Tijdelijke verhuur woonruimte

Tijdelijke verhuur woonruimte

De mogelijkheden om tijdelijke huurovereenkomst te sluiten is sinds 1 juli 2016 ingrijpend veranderd. Deze regeling geldt evenwel niet voor woningcoöperaties.

Vanaf 1 juli 2016 kunnen namelijk huurovereenkomsten voor maximaal 2 jaar zonder enige huurbescherming worden gesloten voor zelfstandige woonruimte. Opzegging is niet nodig, maar wel een kennisgeving van beëindiging voor het einde van de huur. De huurder mag een dergelijk huurovereenkomst tussentijds beëindigen wanneer hij wil, ook al staat in het huurcontract dat dit niet mag.

Voor onzelfstandige woonruimte mogen zelfs tijdelijke huurcontracten voor maximaal 5 jaren worden gesloten zonder enige huurbescherming voor de huurder.
Per 1 juli 2016 is ook de leegstandswet verruimd. Hierdoor kunnen ook te koop staande huurwoningen van coöperaties en commerciële verhuurders tijdelijk worden verhuurd.

Door de tussentijdse opzegmogelijkheid van de huurder, heeft het gebruik maken van een huurovereenkomst via deze regeling als nadeel dat de verhuurder de huurder niet kan binden aan een minimale huurperiode. Wil de verhuurder dit wel, dan dient hij een huurovereenkomst voor onbepaalde tijd te sluiten met, bijvoorbeeld een eerste initiële huurtermijn van bijvoorbeeld één jaar met aansluitende verlenging voor onbepaalde tijd. In een dergelijk geval kan de huurder niet tussentijds opzeggen gedurende het eerste jaar. Nadeel is dan natuurlijk wel dat nieuwe regeling voor tijdelijke verhuur niet geldt en de verhuurder dus alleen kan opzeggen via één van de in de wet genoemde opzeggingsgronden.

Een verhuurder kan niet telkens opnieuw een tijdelijke huurovereenkomst afsluiten met dezelfde huurder.
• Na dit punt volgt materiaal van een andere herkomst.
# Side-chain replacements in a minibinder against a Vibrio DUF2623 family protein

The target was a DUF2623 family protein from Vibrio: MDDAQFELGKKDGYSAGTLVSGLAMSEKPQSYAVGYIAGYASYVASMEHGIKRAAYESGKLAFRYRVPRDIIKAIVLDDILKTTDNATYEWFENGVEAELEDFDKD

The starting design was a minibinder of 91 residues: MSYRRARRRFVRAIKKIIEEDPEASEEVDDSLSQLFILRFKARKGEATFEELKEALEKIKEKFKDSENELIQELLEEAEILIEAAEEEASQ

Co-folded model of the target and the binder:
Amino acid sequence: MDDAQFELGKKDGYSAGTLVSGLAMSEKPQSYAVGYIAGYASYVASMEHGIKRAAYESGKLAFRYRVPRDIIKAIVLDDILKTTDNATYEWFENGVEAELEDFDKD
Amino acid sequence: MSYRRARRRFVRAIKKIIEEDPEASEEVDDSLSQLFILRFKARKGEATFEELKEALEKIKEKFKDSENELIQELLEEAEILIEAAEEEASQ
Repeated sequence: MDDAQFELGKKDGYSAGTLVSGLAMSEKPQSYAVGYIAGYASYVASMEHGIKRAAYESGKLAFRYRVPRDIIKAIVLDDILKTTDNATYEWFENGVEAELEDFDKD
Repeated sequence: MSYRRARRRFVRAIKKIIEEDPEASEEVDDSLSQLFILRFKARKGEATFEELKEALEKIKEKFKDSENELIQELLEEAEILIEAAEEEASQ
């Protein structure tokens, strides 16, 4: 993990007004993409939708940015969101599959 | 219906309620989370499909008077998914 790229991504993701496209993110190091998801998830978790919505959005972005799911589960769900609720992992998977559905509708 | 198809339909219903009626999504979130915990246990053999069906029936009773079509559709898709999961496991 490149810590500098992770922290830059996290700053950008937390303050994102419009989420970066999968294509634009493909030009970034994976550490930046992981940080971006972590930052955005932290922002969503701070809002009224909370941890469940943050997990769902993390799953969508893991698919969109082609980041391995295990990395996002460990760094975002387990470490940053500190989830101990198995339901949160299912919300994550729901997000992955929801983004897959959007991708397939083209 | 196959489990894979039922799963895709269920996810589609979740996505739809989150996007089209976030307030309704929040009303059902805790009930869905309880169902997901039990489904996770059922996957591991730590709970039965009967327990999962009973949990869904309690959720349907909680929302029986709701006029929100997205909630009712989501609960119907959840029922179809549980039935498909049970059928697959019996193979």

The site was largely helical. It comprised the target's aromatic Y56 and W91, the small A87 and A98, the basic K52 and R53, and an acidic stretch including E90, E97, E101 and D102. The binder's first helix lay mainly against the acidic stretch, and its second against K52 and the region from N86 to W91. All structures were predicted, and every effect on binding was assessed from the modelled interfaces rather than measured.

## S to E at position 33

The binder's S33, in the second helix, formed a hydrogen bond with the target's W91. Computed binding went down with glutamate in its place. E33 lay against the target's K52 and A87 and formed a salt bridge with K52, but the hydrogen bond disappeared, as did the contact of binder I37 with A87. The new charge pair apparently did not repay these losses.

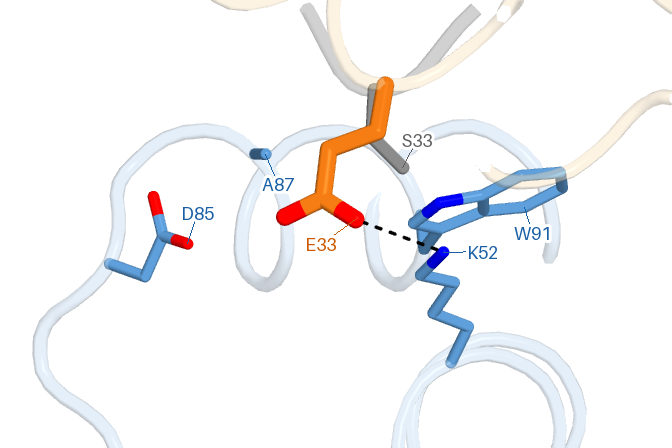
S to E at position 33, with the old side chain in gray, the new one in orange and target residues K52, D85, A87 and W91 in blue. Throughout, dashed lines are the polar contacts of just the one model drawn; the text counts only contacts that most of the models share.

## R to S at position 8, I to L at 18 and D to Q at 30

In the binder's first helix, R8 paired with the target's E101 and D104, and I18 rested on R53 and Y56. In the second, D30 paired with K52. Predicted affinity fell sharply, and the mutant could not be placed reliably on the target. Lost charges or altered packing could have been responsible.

Gebeurt dat toch, dan geldt de tweede overeenkomst als een overeenkomst voor onbepaalde tijd en komt de huurder derhalve huurbescherming toe. Ook komt de huurder huurbescherming toe, indien de verhuurder toestaat dat de huurder na het verstrijken van de overeengekomen termijn van tijdelijke huur vervolgens niet vertrekt en in de woning blijft zitten en de verhuurder geen procedure tot ontruiming tegen de huurder opstart. Ook dan ontstaat een huurovereenkomst voor onbepaalde tijd en kan de huurder zich beroepen op huurbescherming.